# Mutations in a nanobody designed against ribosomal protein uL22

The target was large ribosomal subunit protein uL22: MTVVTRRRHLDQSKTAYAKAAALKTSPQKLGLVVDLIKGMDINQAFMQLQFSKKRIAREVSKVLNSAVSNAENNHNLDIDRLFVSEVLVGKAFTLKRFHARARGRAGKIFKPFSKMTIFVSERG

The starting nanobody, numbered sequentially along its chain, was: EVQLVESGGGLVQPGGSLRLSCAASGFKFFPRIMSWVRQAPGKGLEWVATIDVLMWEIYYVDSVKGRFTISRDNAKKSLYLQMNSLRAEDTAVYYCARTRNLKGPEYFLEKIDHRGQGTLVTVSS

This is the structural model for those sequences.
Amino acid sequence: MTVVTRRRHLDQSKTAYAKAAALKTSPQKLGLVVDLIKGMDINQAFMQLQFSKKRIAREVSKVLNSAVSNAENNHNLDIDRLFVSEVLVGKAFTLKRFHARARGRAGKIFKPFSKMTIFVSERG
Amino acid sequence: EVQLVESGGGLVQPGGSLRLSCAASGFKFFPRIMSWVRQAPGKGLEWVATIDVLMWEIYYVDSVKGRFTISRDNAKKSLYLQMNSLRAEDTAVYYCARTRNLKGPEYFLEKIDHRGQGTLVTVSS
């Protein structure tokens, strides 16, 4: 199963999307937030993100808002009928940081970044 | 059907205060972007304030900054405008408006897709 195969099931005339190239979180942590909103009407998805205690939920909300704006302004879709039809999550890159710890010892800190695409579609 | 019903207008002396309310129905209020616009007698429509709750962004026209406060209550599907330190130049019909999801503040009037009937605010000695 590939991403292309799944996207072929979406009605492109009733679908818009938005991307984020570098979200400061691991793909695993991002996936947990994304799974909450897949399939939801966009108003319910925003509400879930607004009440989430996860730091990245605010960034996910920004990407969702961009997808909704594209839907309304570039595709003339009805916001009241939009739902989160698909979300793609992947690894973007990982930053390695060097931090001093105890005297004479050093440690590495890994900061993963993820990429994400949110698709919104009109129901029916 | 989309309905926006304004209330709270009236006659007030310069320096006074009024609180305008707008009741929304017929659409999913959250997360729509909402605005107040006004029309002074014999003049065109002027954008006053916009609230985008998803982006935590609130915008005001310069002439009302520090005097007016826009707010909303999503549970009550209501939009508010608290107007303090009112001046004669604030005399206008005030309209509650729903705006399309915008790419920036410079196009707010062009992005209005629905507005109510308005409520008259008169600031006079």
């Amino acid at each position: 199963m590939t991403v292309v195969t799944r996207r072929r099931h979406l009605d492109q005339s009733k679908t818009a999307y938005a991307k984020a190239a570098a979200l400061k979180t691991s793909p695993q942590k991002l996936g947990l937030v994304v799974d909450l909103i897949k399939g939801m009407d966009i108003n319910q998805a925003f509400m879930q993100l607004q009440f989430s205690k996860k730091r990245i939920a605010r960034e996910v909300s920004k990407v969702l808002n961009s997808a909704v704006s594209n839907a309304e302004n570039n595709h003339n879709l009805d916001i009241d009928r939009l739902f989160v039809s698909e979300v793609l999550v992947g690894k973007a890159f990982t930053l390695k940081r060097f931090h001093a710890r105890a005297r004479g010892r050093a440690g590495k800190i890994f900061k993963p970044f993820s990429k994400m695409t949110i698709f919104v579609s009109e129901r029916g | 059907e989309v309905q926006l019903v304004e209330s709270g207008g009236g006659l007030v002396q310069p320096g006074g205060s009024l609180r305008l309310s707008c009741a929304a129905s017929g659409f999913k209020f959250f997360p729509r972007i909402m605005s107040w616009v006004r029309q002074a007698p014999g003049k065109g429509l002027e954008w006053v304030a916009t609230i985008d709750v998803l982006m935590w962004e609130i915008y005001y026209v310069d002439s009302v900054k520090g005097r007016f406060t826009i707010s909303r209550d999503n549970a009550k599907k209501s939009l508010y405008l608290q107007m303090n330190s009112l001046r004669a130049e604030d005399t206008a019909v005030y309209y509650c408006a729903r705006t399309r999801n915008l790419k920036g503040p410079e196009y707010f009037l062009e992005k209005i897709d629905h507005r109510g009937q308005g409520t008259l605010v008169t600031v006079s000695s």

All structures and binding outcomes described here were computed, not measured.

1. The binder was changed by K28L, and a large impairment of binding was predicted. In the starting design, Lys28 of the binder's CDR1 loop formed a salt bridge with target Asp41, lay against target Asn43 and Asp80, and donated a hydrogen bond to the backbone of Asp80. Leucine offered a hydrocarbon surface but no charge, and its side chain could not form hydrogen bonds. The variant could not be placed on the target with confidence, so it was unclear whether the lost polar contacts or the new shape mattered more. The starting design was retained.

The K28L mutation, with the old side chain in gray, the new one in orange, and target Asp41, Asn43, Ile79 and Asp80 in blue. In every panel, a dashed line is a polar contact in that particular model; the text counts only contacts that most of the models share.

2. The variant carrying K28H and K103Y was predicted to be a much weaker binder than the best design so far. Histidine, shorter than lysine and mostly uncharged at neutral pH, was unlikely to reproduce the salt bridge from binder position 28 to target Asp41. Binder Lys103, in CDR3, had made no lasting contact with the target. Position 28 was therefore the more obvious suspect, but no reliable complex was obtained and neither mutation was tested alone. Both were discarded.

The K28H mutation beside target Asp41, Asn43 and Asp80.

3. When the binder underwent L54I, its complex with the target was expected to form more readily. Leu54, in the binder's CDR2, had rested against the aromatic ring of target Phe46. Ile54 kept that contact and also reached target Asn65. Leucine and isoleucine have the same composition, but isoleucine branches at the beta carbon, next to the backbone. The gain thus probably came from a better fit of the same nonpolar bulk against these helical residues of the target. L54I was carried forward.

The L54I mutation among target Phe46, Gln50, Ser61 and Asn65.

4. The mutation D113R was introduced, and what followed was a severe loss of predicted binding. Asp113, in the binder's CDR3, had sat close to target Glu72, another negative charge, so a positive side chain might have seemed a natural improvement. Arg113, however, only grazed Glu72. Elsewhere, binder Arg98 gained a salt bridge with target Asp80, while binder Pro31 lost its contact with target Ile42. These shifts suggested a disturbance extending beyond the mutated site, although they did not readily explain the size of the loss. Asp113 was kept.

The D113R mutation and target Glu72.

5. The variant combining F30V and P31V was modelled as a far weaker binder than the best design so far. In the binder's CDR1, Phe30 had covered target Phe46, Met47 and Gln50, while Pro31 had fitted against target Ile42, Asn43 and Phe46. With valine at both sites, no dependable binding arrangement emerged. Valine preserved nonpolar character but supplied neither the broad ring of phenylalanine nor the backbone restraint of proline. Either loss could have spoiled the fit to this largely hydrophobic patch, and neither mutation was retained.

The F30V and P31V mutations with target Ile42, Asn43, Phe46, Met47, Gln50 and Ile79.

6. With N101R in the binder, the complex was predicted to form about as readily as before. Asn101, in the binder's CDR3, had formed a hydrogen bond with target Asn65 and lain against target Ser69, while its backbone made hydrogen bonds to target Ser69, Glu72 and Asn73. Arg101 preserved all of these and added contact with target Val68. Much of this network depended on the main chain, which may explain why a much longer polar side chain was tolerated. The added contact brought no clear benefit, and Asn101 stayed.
********
About this exercise
Look for the string "nanobody" in the records, and copy every line where it is found.

Result of the exercise
# Mutations in a nanobody designed against ribosomal protein uL22
The starting nanobody, numbered sequentially along its chain, was: EVQLVESGGGLVQPGGSLRLSCAASGFKFFPRIMSWVRQAPGKGLEWVATIDVLMWEIYYVDSVKGRFTISRDNAKKSLYLQMNSLRAEDTAVYYCARTRNLKGPEYFLEKIDHRGQGTLVTVSS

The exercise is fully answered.